Si alzò di nuovo in piedi e offrì a Yuri una mano.

“Tornerai” Chiese Yuri, quando furono tornati sul davanzale della finestra, la testa che girava ancora un po’per la danza. Afferrò la manica di Victor, con la paura improvvisa che non fosse stato altro che un miraggio. Fissò il ragazzo con l’intento di imprimere ogni caratteristica nella sua memoria, dai capelli d’argento ai suoi profondi occhi azzurri.

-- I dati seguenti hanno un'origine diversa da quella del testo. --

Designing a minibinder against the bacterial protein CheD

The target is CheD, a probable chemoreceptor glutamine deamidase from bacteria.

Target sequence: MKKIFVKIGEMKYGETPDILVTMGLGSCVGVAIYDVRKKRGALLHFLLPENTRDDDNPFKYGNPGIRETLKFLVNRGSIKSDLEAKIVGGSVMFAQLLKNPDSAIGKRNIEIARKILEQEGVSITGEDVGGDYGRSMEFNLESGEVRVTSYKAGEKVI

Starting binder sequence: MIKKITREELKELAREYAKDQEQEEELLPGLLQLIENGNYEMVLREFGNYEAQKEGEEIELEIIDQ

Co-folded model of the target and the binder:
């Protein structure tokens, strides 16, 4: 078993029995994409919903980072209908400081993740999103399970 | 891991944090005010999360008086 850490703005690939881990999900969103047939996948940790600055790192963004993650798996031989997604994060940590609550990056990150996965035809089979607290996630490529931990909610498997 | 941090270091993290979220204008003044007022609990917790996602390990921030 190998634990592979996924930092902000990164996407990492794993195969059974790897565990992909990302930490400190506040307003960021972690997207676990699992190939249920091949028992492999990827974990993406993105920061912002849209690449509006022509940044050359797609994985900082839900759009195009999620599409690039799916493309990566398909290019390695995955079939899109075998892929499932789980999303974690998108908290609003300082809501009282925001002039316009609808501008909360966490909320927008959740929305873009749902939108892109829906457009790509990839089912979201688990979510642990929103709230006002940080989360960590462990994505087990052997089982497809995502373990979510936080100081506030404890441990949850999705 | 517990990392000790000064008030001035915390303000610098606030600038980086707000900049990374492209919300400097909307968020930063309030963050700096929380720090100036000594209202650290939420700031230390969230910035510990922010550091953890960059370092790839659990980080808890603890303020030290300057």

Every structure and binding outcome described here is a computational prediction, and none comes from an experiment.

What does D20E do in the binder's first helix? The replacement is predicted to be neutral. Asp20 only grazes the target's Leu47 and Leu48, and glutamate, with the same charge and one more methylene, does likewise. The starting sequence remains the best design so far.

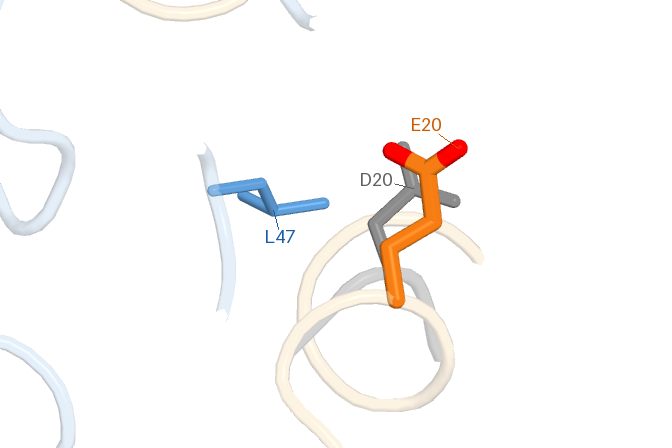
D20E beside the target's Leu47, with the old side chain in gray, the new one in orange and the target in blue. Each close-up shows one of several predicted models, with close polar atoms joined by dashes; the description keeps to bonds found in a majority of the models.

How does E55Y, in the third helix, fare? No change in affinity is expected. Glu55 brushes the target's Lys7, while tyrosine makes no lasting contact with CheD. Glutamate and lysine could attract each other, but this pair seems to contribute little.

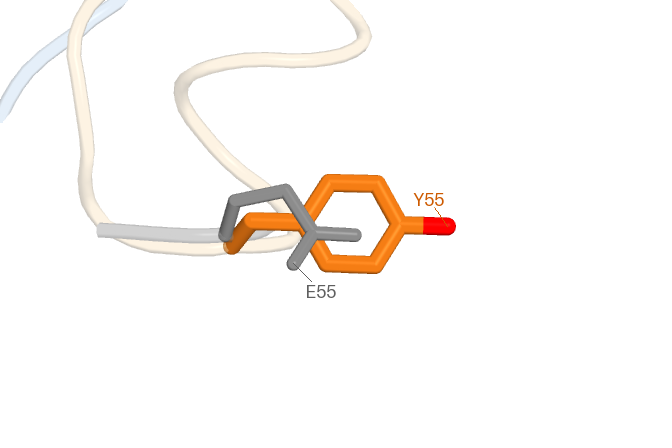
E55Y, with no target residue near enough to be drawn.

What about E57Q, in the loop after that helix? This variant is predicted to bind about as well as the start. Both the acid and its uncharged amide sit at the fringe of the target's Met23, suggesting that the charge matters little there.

“Lo farò” assicurò Victor. Mentre diceva così, si tolse una collana e la passò a Yuri. Il ragazzo lo ringraziò, indossandola. Il ciondolo era tiepido per il calore del corpo di Victor.
“Aspetterò allora” sussurrò Yuri. Dalla finestra aperta provenivano le voci delle fate in cerca di loro principe. Ma l’omonimo di Yuri fu stato il primo a trovarlo. Una fata molto piccola e molto arrabbiata stava effettivamente bussando contro il vetro, i capelli biondi che cadevano sulla schiena. Guidava una falena.
“Eccoti! Vai con il principe, sarà divertente dicevano! Tuo padre è furioso!” gridò lo straniero, fissando Yuri come se non riuscisse proprio a capire cosa ci avesse visto Victor in lui.
”Dai, Yurij, sei così noioso” ridacchiò Victor. Si voltò verso Yuri con un sorriso di scusa. “Sembra che io debba andare.”
“Aspetterò.”

Yuri osservò Victor volare via fino a che scomparve nella luce dell’alba.

Ora, qualcun altro aveva visto ballare Yuri. La misteriosa figura aspettò che il ragazzo fosse di nuovo solo, infilato nel suo letto fatto da una scatola di fiammiferi. Sorrise sulla figura raggomitolata di Yuri, prima di prendere la scatola tra le braccia e saltare dalla finestra.